▸ **Exercise**: Some lines in the listing hold the word "affinity". Return each of them.

▸ **Exercise data**:
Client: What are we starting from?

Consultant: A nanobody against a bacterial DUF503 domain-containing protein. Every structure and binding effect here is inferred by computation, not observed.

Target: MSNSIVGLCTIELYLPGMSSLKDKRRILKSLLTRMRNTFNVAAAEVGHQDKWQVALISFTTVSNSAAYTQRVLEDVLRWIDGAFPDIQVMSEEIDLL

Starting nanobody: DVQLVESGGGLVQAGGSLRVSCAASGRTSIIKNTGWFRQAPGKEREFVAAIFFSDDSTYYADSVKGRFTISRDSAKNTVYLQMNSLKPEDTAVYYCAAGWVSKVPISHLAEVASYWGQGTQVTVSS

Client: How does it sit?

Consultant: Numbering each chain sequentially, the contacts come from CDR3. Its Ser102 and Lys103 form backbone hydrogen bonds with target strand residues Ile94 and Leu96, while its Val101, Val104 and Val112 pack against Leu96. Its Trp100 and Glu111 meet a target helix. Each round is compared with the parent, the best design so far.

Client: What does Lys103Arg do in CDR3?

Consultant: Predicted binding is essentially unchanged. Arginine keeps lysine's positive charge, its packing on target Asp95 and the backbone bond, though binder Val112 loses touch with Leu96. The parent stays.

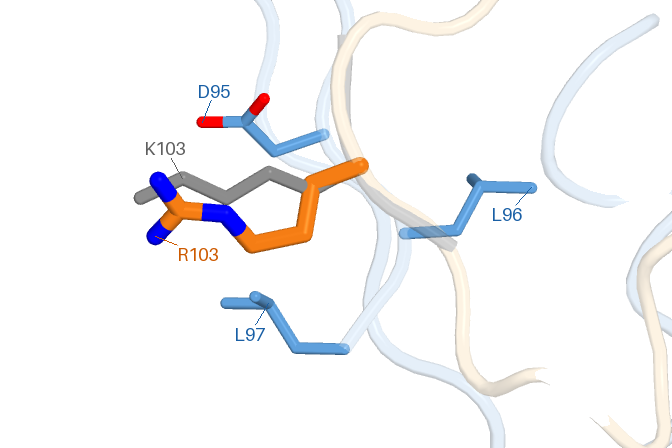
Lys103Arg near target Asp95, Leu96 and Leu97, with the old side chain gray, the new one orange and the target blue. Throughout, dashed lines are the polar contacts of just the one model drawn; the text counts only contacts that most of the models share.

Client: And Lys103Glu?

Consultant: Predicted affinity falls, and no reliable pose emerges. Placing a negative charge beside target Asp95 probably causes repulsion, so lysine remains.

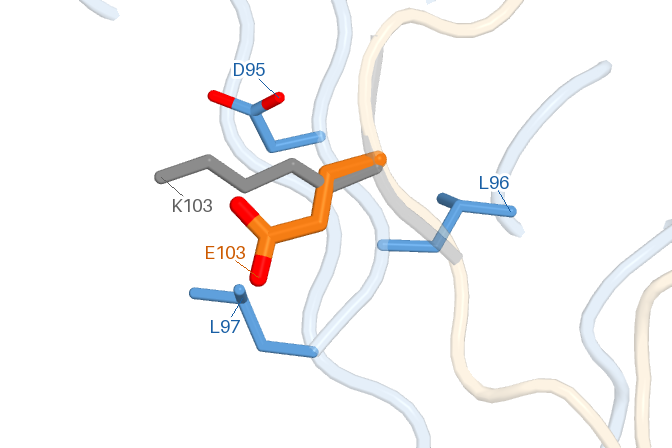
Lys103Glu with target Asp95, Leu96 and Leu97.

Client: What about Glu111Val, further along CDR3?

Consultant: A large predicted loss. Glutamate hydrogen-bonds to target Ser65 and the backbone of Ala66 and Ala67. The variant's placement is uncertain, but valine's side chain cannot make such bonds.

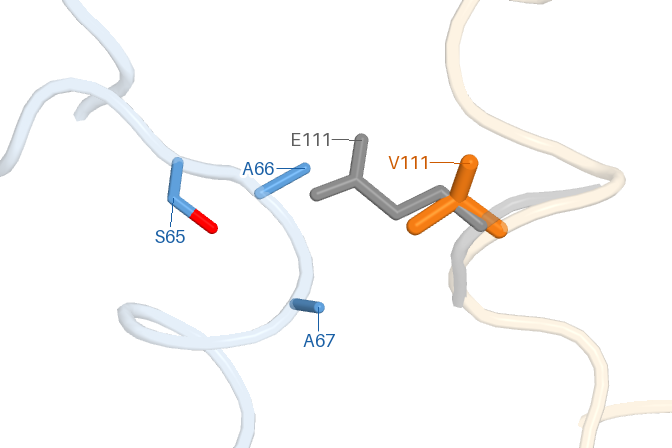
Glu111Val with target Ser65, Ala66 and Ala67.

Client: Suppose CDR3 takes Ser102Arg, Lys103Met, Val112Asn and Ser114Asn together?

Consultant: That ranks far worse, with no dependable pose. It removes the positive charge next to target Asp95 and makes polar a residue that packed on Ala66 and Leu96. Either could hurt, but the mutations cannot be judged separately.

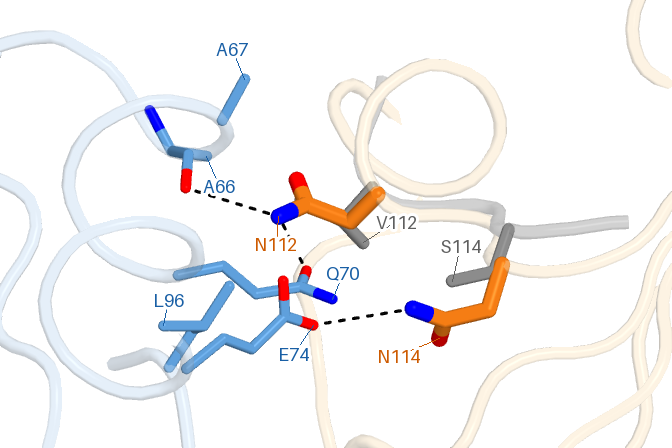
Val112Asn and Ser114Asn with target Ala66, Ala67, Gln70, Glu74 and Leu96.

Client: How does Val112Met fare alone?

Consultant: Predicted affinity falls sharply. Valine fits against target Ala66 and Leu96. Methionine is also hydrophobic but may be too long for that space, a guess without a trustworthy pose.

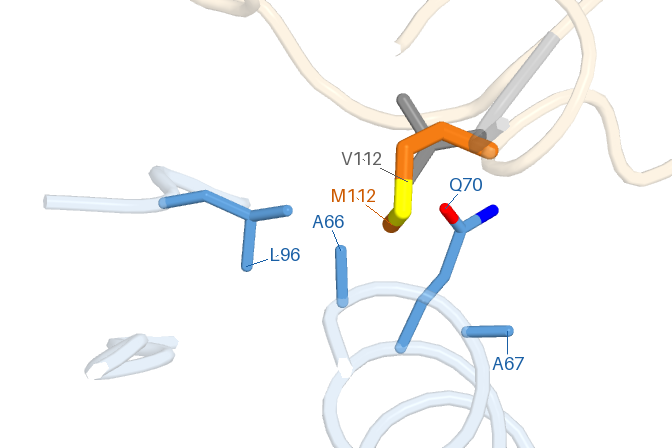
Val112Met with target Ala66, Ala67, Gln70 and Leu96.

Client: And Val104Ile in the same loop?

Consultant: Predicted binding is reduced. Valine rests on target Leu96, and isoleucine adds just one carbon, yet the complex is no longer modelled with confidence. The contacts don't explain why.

▸ **Answer to this problem**:
Consultant: Predicted affinity falls, and no reliable pose emerges. Placing a negative charge beside target Asp95 probably causes repulsion, so lysine remains.
Consultant: Predicted affinity falls sharply. Valine fits against target Ala66 and Leu96. Methionine is also hydrophobic but may be too long for that space, a guess without a trustworthy pose.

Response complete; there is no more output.